▸ Exercise objective:
Which lines have the string "antibody"? Copy all of them from the entries below.

** Input for this task follows **

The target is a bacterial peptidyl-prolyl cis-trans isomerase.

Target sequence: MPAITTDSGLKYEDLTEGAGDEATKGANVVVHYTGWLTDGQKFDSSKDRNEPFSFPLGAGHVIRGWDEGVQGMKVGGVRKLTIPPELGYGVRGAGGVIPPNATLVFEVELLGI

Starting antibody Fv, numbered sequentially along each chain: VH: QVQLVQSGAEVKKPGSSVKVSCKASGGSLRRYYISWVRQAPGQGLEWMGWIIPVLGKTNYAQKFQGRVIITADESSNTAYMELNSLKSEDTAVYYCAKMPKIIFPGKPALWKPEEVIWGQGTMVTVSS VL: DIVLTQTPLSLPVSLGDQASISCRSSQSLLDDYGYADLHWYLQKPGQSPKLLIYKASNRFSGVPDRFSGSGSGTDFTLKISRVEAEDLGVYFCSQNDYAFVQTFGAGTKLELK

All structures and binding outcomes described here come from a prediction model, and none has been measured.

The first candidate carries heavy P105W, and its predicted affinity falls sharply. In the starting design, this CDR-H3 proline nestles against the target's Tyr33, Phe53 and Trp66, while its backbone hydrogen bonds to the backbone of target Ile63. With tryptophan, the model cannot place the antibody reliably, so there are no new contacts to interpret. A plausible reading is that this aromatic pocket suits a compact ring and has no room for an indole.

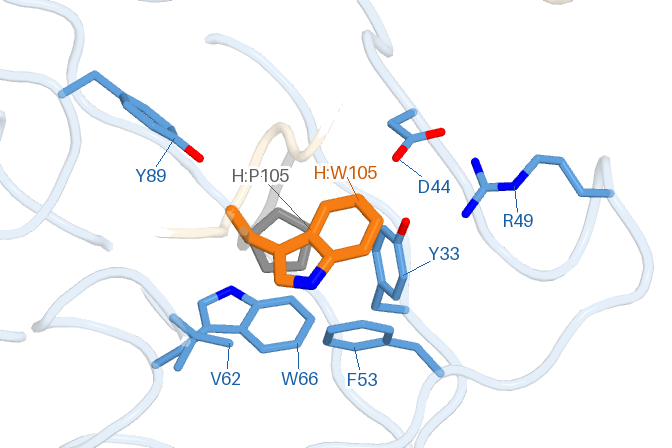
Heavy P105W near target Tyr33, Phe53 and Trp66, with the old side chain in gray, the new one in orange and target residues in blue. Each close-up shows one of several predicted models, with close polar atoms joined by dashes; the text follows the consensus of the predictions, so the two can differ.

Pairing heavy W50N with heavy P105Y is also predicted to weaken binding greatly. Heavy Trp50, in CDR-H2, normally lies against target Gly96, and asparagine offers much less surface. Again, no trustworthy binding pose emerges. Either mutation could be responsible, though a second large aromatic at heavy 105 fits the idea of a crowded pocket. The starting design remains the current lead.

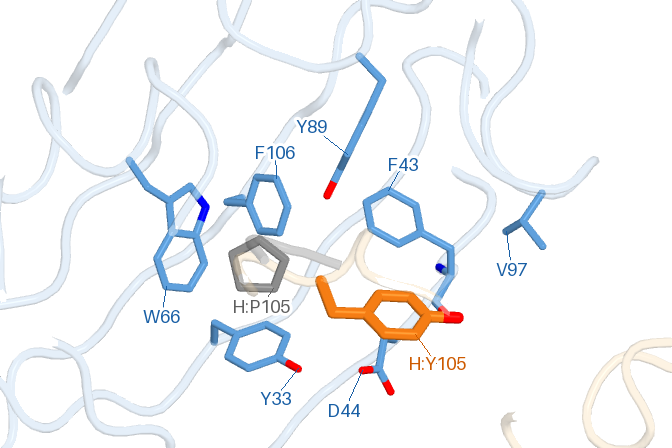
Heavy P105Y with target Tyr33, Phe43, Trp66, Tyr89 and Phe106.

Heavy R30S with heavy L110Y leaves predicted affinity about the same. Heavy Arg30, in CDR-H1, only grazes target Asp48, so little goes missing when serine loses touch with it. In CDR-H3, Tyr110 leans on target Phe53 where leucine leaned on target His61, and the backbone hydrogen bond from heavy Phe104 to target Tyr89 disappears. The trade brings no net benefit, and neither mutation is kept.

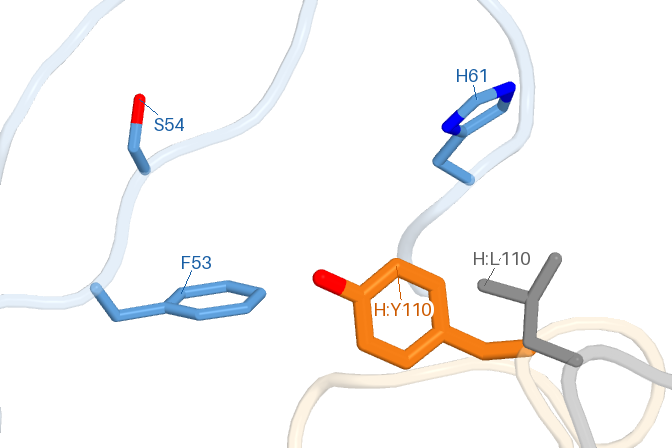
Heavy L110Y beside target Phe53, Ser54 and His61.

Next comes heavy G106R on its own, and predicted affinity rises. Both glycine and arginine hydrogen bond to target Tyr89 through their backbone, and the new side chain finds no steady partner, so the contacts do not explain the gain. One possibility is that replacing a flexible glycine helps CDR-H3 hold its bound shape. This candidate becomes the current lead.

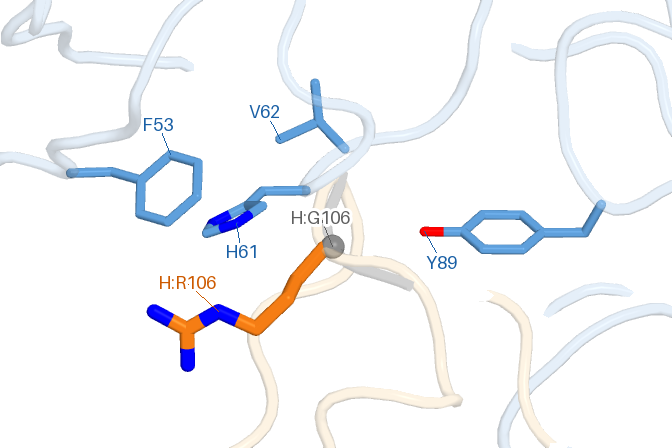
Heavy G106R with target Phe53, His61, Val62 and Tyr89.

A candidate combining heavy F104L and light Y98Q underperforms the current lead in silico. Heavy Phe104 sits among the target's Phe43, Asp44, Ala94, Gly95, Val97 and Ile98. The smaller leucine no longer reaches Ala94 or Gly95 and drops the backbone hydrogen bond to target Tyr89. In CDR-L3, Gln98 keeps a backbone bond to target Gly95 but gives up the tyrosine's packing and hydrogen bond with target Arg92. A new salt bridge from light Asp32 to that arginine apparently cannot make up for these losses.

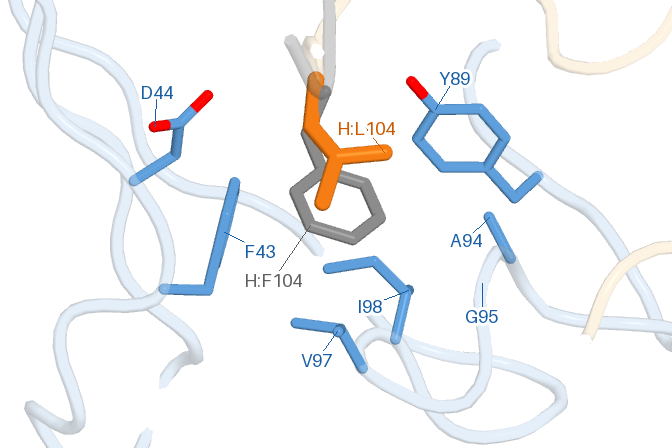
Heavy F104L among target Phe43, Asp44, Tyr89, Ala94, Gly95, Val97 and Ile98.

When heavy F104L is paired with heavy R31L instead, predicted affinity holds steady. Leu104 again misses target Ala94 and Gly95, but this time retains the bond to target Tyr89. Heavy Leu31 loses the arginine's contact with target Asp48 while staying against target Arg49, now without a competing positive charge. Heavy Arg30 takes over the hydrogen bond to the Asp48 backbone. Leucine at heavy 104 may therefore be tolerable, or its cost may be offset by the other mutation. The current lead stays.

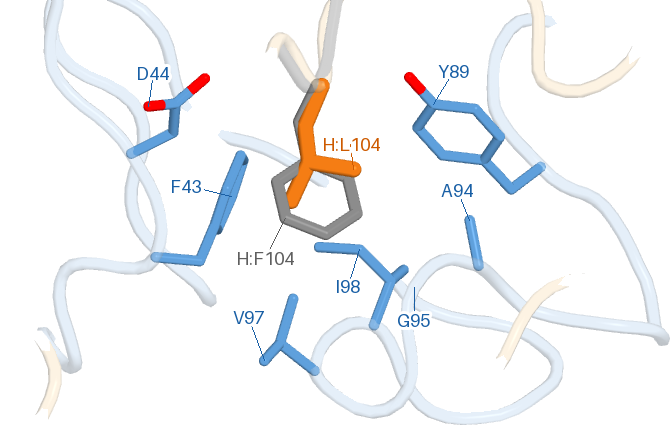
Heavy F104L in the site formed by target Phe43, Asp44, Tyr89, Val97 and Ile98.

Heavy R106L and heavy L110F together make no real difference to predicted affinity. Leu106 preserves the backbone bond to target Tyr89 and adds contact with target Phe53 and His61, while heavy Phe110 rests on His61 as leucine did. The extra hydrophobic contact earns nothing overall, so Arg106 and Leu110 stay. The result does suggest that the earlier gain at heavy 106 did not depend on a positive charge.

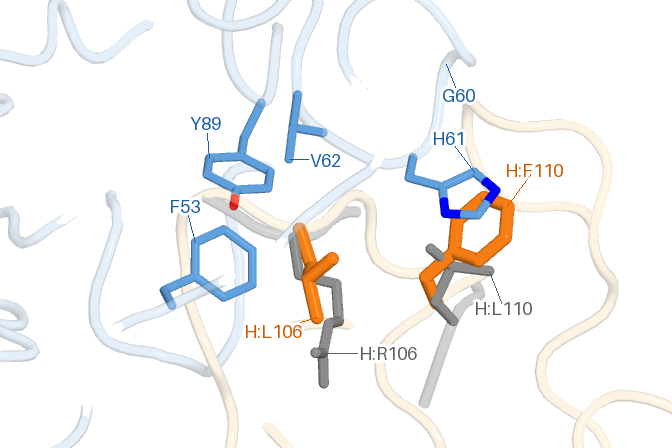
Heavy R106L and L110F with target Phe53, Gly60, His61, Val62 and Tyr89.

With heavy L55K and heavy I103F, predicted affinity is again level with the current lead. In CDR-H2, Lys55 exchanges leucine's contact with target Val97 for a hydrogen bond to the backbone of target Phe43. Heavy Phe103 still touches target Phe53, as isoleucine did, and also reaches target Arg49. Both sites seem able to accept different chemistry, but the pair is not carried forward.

** End of Input for this task **

▸ Response below:
Starting antibody Fv, numbered sequentially along each chain: VH: QVQLVQSGAEVKKPGSSVKVSCKASGGSLRRYYISWVRQAPGQGLEWMGWIIPVLGKTNYAQKFQGRVIITADESSNTAYMELNSLKSEDTAVYYCAKMPKIIFPGKPALWKPEEVIWGQGTMVTVSS VL: DIVLTQTPLSLPVSLGDQASISCRSSQSLLDDYGYADLHWYLQKPGQSPKLLIYKASNRFSGVPDRFSGSGSGTDFTLKISRVEAEDLGVYFCSQNDYAFVQTFGAGTKLELK
The first candidate carries heavy P105W, and its predicted affinity falls sharply. In the starting design, this CDR-H3 proline nestles against the target's Tyr33, Phe53 and Trp66, while its backbone hydrogen bonds to the backbone of target Ile63. With tryptophan, the model cannot place the antibody reliably, so there are no new contacts to interpret. A plausible reading is that this aromatic pocket suits a compact ring and has no room for an indole.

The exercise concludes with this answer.